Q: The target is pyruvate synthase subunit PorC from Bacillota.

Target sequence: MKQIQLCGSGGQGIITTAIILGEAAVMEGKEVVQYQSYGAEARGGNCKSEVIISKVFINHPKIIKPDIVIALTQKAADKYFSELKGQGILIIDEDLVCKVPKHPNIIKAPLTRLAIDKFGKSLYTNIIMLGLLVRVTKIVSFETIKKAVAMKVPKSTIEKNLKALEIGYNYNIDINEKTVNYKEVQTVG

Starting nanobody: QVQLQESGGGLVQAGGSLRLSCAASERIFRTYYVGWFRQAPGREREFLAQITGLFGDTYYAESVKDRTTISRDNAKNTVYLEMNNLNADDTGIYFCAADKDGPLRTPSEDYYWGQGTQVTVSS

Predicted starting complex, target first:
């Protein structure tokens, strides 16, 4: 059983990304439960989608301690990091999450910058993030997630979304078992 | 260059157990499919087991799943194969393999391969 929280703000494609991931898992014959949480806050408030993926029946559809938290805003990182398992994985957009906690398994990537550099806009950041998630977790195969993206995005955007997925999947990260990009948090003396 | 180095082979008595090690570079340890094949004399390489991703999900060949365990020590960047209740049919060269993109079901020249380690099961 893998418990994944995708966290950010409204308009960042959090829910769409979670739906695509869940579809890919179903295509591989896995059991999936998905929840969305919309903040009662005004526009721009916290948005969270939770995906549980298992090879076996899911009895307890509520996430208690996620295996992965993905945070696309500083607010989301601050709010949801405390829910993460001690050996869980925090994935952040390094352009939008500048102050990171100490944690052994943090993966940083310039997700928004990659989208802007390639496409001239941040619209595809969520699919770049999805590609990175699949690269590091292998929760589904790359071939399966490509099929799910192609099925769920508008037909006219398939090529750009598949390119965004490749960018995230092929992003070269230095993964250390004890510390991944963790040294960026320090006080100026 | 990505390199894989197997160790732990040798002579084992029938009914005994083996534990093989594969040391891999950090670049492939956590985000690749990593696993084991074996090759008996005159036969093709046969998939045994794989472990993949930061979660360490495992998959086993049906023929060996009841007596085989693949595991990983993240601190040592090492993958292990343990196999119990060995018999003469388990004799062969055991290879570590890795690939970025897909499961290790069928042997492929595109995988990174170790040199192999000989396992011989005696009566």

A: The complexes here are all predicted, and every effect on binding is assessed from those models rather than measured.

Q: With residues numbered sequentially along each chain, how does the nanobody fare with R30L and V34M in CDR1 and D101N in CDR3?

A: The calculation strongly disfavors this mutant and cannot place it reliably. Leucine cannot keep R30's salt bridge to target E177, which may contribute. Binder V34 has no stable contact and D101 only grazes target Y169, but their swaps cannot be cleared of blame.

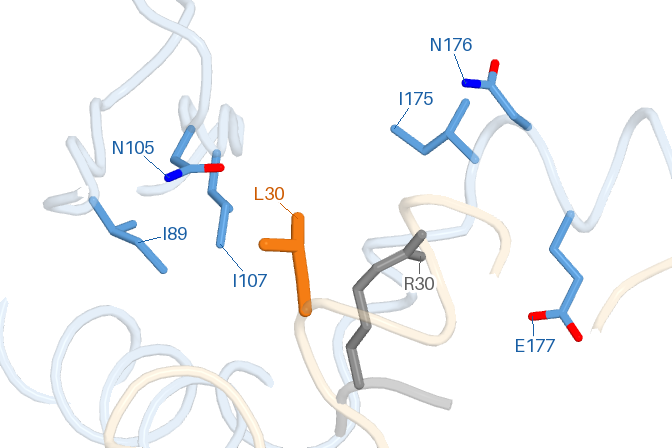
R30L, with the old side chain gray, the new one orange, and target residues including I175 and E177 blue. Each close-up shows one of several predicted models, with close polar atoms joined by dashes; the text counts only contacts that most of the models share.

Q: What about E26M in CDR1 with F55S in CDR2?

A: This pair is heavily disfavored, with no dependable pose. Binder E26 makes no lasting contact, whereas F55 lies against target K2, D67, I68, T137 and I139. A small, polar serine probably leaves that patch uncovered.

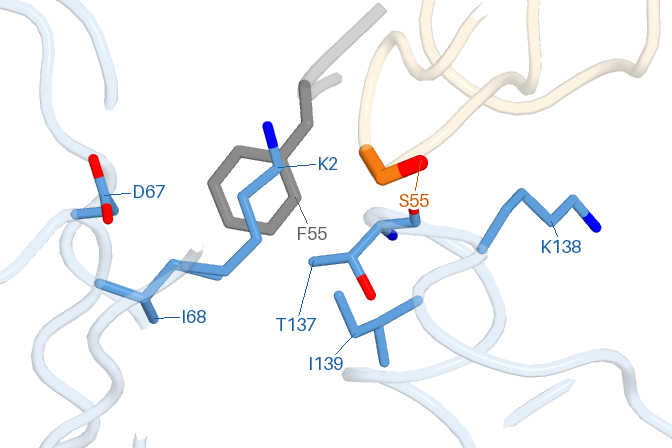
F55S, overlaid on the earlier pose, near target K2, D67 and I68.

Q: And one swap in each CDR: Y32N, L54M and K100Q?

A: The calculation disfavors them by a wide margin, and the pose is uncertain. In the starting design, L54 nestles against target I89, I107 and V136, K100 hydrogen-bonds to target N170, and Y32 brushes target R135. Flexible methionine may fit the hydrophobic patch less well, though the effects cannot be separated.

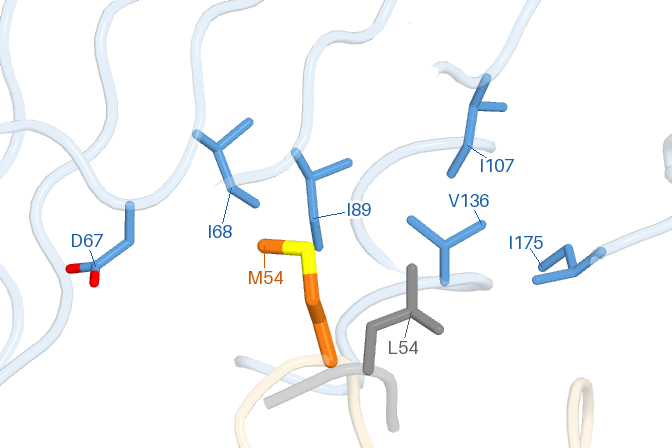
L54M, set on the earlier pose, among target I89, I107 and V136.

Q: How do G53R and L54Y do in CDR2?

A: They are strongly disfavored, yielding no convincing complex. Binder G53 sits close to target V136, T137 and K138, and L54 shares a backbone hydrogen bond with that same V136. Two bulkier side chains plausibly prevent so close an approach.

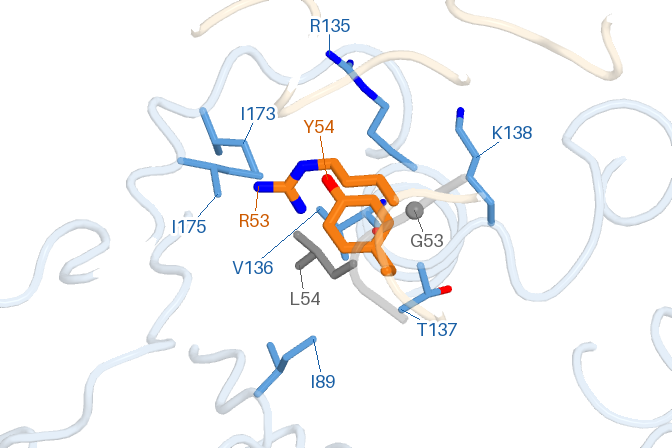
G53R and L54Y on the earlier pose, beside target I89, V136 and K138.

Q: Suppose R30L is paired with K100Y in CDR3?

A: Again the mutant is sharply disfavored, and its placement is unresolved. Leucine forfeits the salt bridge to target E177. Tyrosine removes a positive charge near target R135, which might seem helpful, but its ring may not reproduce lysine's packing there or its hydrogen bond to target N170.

-*-

● REQUIRED WORK: Among the lines of the listing above, which ones contain the word "bridge"? Show them.

● TASK OUTPUT:
A: The calculation strongly disfavors this mutant and cannot place it reliably. Leucine cannot keep R30's salt bridge to target E177, which may contribute. Binder V34 has no stable contact and D101 only grazes target Y169, but their swaps cannot be cleared of blame.
A: Again the mutant is sharply disfavored, and its placement is unresolved. Leucine forfeits the salt bridge to target E177. Tyrosine removes a positive charge near target R135, which might seem helpful, but its ring may not reproduce lysine's packing there or its hydrogen bond to target N170.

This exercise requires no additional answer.